Excerpts from a dataset
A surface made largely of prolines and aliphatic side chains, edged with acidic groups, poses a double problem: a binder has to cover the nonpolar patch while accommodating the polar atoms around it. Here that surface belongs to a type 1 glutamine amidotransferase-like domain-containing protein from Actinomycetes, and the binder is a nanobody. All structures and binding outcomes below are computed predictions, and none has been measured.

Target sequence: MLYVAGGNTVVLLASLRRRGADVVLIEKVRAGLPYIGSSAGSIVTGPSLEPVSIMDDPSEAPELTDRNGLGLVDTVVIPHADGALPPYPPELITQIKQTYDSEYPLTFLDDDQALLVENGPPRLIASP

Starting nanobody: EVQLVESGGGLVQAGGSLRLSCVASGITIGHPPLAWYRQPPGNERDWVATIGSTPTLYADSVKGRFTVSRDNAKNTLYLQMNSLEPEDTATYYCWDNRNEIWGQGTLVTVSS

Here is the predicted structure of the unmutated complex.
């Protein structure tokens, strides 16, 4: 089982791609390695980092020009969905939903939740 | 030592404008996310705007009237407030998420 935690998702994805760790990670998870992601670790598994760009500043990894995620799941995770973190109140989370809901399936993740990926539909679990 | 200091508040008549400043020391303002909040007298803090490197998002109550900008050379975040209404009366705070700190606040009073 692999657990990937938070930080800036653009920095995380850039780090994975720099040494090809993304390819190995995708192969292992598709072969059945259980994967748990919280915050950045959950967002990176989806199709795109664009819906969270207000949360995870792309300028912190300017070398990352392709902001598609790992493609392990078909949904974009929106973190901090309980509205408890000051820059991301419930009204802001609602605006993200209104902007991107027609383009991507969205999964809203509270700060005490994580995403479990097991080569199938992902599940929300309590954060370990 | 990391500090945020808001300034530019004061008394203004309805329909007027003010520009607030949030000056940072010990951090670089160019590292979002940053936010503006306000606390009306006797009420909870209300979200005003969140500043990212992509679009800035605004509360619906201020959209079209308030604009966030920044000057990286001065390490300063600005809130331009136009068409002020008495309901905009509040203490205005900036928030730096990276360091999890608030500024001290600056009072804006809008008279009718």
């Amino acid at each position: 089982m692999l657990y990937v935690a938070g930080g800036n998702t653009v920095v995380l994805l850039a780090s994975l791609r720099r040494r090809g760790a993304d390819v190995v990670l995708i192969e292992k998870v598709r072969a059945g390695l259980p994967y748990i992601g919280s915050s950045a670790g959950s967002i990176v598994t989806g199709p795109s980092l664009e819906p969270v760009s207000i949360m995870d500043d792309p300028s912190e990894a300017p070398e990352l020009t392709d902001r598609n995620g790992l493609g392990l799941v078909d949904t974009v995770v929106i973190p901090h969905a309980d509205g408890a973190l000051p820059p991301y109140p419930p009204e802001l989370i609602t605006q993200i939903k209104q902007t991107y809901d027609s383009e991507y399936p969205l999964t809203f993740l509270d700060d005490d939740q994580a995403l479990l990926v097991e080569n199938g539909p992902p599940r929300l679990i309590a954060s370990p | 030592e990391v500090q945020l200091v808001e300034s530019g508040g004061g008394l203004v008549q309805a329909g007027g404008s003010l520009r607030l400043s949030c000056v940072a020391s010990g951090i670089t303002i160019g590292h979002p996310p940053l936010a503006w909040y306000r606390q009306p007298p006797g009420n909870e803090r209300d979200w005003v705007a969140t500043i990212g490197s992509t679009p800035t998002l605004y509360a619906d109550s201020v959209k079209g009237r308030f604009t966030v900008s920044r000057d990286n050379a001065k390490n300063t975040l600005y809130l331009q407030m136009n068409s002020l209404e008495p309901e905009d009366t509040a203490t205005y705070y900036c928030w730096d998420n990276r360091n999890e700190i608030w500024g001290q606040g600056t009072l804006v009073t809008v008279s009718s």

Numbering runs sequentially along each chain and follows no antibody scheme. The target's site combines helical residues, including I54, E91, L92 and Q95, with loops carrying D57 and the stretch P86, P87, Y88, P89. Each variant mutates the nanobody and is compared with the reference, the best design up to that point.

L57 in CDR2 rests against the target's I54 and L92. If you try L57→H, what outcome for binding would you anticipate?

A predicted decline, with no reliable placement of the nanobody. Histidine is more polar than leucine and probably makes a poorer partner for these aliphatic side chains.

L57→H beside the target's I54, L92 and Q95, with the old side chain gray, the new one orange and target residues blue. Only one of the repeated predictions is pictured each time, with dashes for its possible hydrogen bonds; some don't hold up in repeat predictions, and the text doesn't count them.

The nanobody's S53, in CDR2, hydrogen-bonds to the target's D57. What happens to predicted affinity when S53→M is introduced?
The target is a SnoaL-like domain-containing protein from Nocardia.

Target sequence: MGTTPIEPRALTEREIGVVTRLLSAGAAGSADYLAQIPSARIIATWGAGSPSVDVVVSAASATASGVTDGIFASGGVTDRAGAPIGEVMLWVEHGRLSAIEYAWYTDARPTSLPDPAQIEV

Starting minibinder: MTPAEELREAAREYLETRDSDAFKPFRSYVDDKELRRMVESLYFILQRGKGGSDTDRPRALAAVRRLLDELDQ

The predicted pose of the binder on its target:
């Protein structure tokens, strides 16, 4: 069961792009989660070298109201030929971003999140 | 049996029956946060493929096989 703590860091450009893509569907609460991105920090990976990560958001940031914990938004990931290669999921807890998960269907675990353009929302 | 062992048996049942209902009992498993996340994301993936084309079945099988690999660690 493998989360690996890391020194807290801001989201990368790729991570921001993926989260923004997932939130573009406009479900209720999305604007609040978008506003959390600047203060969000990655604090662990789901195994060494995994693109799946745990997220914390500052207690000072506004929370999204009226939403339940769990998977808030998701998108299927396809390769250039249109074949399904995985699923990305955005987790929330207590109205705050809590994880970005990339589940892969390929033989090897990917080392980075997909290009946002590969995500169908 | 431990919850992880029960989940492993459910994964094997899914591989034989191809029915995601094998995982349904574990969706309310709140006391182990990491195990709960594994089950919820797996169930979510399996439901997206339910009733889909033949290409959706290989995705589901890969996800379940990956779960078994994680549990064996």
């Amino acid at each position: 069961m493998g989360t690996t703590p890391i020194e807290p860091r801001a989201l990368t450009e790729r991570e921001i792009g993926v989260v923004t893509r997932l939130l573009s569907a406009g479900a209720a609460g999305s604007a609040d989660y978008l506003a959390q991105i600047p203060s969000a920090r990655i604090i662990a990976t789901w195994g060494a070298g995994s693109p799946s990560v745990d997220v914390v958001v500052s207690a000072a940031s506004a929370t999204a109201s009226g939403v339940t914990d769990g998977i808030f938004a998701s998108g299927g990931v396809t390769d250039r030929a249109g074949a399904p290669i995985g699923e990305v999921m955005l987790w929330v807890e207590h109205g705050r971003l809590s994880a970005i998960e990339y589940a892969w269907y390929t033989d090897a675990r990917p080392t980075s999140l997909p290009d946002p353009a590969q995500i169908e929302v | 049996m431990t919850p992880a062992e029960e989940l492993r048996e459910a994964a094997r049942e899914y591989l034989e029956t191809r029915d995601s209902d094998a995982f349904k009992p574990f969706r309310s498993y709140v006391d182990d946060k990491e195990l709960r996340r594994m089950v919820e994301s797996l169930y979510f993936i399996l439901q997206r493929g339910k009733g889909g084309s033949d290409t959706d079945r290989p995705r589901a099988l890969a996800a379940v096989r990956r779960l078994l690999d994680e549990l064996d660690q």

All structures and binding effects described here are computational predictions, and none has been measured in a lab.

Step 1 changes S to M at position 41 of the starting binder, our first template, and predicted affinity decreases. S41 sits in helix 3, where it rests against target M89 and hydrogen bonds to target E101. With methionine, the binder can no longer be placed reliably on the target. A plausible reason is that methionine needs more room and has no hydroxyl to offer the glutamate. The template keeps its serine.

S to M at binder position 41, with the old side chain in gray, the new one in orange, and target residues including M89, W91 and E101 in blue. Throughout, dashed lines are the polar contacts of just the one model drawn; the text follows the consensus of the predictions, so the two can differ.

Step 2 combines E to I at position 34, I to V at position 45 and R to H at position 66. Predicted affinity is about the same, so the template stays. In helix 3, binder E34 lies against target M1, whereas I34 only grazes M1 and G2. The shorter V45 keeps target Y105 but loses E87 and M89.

• INSTRUCTIONS TO FOLLOW:
Pick out the lines above containing the word "domain", then copy them.

• RESPONSE TO THIS EXERCISE:
A surface made largely of prolines and aliphatic side chains, edged with acidic groups, poses a double problem: a binder has to cover the nonpolar patch while accommodating the polar atoms around it. Here that surface belongs to a type 1 glutamine amidotransferase-like domain-containing protein from Actinomycetes, and the binder is a nanobody. All structures and binding outcomes below are computed predictions, and none has been measured.
The target is a SnoaL-like domain-containing protein from Nocardia.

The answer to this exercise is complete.